Embeddings, Wang Chung, and the Geography of Scotland: ttftw 2023w28
By Robert Russell
- 2 minutes read - 392 wordsThree things from this week.
Here are three things I learned this week. They are not related.
Embeddings
Vicki Boykis generously shared her research on “What even are embeddings?” in 80 pages of PDF written at just the right level for me. I’d highly recommend it if you too are tinkering with ML models and feel like you have some jargon gaps to fill in.
Since I was on a plane a couple times I was able to pay attention long enough to read the whole thing and run some of the sample code.
The highlight for me was the straightforward explanation of the lineage from Word2Vec through Transformers to BERT to ChatGPT. Looking at the way context is built in different generations of ML is eye-opening. I’ve built Markov chains from scratch and used lots of more advanced LLMs. However I’ve been looking at a lot more text in non-English languages lately so the the way nearby words are selected for context really stood out to me. Even the tokenization bakes in strong assumptions about the language of the text. It gave me a lot to think about. And it helped me better understand how models created for NLP can be adapted with different sets of embeddings. Like learning features from an image, creating embeddings for those features, and then using those embeddings with other models.

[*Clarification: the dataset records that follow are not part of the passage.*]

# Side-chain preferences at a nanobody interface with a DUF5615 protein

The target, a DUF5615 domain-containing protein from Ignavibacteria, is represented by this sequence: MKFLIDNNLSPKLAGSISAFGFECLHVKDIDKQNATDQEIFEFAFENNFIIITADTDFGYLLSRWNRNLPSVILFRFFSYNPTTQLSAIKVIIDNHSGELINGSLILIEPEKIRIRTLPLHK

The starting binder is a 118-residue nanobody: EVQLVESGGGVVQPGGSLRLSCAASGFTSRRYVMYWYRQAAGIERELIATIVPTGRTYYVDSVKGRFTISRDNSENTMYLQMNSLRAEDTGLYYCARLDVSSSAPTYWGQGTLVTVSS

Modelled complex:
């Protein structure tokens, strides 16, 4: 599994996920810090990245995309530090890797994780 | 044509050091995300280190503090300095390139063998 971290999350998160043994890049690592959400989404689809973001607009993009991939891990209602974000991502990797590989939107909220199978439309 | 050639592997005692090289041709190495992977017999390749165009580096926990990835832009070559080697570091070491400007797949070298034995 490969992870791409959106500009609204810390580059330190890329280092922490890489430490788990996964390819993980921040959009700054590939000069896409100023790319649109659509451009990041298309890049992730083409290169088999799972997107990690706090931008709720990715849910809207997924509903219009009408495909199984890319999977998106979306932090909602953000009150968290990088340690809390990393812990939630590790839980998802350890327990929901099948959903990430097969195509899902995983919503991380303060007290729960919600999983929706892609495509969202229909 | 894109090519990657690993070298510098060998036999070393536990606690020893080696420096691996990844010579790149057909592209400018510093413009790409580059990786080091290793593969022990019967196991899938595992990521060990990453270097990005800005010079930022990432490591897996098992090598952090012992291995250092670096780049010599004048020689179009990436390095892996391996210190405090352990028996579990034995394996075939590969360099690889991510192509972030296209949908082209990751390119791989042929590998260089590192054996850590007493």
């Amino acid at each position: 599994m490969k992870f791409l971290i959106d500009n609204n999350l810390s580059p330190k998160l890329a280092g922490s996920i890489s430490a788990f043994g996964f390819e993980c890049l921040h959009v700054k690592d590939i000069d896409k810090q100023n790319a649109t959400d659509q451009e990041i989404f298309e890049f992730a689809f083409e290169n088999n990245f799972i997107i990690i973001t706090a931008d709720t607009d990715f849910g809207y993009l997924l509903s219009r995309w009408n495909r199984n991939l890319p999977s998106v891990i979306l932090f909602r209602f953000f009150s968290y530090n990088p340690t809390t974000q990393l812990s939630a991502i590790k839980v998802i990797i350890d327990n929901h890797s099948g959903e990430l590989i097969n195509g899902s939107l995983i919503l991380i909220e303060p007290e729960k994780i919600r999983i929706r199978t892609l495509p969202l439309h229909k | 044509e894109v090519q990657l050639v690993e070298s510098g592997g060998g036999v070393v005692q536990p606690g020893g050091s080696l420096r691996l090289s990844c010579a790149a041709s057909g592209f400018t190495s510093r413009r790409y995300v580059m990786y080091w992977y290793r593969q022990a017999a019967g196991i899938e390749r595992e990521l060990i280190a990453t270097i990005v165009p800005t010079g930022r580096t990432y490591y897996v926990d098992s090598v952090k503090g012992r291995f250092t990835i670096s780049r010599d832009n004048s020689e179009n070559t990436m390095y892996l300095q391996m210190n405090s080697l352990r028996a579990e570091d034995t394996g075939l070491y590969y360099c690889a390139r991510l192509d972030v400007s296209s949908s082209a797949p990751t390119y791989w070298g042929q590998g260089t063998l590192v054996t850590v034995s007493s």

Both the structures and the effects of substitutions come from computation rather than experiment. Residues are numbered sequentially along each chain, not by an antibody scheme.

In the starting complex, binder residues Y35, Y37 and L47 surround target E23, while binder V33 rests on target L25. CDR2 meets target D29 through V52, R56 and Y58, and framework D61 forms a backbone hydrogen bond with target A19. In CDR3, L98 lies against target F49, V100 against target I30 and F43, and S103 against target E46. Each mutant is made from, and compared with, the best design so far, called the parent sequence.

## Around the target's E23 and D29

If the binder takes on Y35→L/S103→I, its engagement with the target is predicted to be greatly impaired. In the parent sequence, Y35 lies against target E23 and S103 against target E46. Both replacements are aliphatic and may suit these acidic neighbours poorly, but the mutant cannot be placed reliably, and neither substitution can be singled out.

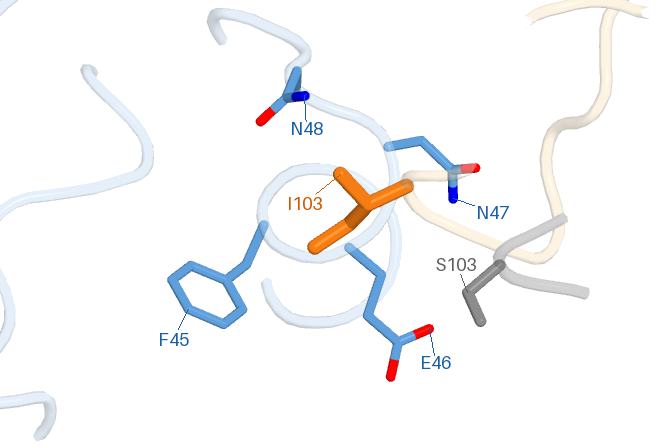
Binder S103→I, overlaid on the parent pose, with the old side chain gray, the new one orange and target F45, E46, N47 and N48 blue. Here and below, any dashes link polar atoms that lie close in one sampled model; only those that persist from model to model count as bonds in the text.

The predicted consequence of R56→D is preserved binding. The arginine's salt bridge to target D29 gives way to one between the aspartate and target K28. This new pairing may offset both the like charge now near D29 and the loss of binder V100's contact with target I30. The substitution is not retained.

Wang Chung was not a one-hit wonder
Wang Chung has other songs besides the eponymous instruction. I would have guessed that Dance Hall Days was by Billy Idol. Apparently huang chung means “yellow bell” and it’s first note in the Chinese classical music scale.
The Highlands
As I was returning from Scotland and people were asking me if I’d been to the Highlands I decided that I’d better figure that out. Most of my trip was in the Highlands. We went to Glasgow, Islay, Oban, Skye, Inverness, and Edinburgh over the course of a couple weeks. Historically, Scottish Gaelic is the language of the people of the highlands. The area includes the whole north part of the country, with the islands. My confusion comes from the names used for Scotch whisky regions. When discussing whisky, Islay and other islands are separated out, as is the Speyside region around the river Spey.
The trip was amazing, btw, and I can’t wait to go back again soon.